Contributed By BSCAI
The Department of Labor’s (DOL) Occupational Safety and Health Administration (OSHA) recently provided interim guidance to Compliance Safety and Health Officers (CSHOs) for enforcing the requirements of 29 CFR Part 1904 with respect to the recording of occupational illnesses, specifically cases of COVID-19. This guidance will take effect immediately and remain in effect until further notice. This guidance is intended to be time-limited to the current public health crisis.
Under OSHA’s recordkeeping requirements, COVID-19 is a recordable illness and employers are responsible for recording cases of COVID-19, if:
- The case is a confirmed case of COVID-19, as defined by Centers for Disease Control and Prevention (CDC);
- The case is work-related as defined by 29 CFR § 1904.5; and
- The case involves one or more of the general recording criteria set forth in 29 CFR § 1904.7.
In areas where there is ongoing community transmission, employers other than those in the healthcare industry, emergency response organizations (e.g., emergency medical, firefighting, and law enforcement services), and correctional institutions may have difficulty making determinations about whether workers who contracted COVID-19 did so due to exposures at work. In light of those difficulties, OSHA is exercising its enforcement discretion in order to provide certainty to the regulated community.

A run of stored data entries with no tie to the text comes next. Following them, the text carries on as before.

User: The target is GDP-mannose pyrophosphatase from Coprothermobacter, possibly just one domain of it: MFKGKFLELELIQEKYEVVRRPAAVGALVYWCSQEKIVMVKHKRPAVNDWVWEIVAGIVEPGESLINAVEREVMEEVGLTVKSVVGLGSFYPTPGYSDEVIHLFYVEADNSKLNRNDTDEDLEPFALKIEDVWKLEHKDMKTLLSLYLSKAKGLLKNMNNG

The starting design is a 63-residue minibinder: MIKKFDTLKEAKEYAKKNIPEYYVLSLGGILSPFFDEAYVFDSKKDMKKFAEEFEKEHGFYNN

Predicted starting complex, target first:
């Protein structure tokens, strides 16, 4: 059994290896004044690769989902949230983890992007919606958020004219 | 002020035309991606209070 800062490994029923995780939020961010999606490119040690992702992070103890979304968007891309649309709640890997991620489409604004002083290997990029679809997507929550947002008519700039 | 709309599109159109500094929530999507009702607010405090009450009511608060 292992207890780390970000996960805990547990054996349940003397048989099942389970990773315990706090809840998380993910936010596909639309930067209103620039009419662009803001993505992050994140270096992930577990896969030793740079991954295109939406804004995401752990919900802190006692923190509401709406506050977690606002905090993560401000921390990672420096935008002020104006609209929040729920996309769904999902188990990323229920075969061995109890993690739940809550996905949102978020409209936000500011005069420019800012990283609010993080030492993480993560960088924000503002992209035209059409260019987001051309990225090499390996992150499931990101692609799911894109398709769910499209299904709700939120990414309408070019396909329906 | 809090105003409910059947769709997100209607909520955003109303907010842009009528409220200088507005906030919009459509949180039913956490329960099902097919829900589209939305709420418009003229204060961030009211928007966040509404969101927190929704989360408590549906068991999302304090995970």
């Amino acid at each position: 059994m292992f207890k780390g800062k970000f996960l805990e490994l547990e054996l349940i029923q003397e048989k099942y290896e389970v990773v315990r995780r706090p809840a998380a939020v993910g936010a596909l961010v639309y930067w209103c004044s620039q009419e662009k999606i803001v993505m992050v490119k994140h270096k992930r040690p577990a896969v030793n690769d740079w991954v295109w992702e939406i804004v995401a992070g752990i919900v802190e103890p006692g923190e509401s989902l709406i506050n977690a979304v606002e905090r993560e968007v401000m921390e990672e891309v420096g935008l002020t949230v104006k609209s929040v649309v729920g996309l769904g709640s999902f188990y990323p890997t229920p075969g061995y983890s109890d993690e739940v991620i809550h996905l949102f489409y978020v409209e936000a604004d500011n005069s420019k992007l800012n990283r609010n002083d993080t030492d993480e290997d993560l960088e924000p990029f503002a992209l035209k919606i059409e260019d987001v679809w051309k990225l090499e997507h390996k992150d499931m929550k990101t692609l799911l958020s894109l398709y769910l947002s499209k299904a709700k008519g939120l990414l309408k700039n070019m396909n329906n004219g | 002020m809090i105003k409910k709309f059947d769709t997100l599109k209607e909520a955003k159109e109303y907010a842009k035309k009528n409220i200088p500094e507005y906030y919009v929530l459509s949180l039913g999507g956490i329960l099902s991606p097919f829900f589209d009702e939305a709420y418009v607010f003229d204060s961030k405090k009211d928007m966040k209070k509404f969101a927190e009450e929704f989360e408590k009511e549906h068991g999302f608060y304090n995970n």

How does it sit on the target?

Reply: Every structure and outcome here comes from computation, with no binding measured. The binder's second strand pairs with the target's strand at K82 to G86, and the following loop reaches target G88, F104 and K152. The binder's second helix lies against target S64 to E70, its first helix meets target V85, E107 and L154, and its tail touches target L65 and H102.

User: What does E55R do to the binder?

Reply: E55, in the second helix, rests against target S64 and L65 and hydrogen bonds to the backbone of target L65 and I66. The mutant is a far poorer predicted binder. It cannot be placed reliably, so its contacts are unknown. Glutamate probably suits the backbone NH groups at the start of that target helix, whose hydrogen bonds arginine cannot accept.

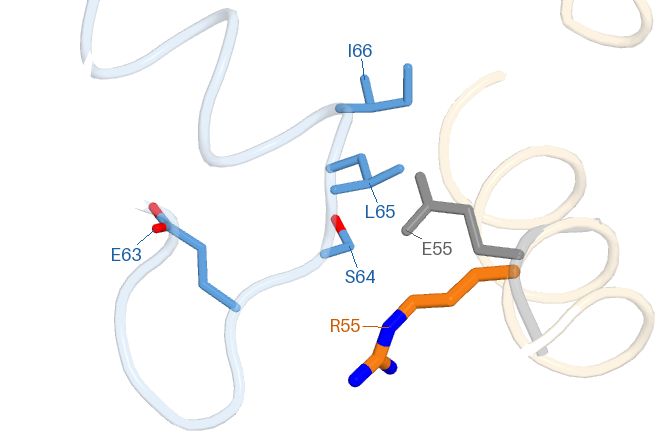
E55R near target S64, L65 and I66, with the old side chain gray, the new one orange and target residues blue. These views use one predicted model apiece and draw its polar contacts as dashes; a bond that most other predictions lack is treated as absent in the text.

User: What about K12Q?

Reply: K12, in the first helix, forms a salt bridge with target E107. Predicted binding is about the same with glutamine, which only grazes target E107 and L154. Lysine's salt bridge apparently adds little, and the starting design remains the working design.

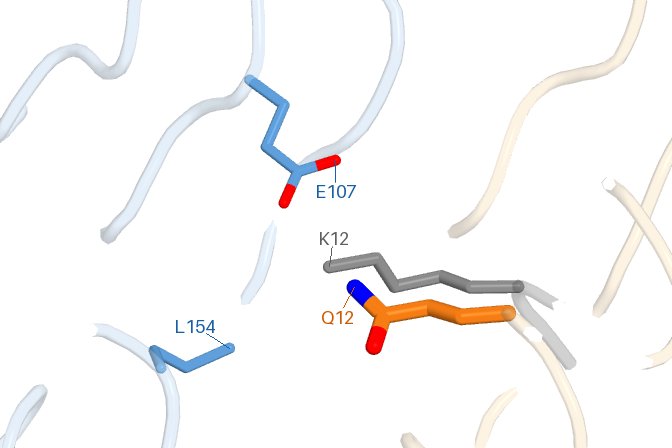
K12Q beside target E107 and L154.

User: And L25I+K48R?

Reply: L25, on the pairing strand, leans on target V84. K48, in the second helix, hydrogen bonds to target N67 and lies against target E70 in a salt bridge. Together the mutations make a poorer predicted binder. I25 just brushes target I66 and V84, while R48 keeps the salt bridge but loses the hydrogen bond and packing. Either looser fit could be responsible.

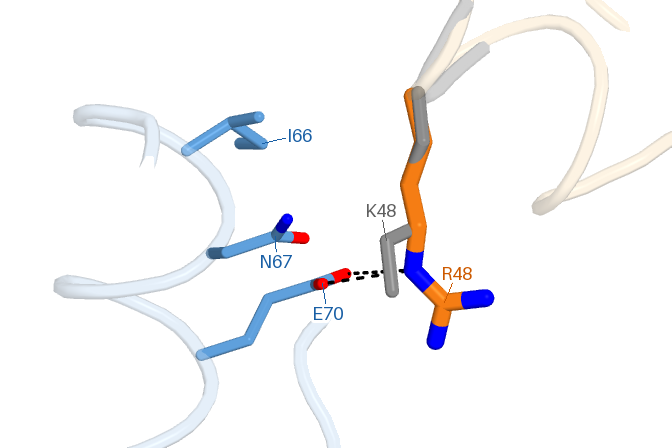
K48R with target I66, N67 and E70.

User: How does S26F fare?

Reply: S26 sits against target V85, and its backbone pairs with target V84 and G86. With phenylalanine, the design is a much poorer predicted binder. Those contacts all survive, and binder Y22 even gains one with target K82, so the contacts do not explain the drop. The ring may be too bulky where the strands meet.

Employers of workers in the healthcare industry, emergency response organizations (e.g., emergency medical, firefighting, and law enforcement services), and correctional institutions must continue to make work-relatedness determinations pursuant to 29 CFR § 1904. Until further notice, however, OSHA will not enforce 29 CFR § 1904 to require other employers to make the same work-relatedness determinations, except where:
- There is objective evidence that a COVID-19 case may be work-related. This could include, for example, a number of cases developing among workers who work closely together without an alternative explanation; and
- The evidence was reasonably available to the employer. For purposes of this memorandum, examples of reasonably available evidence include information given to the employer by employees, as well as information that an employer learns regarding its employees’ health and safety in the ordinary course of managing its business and employees.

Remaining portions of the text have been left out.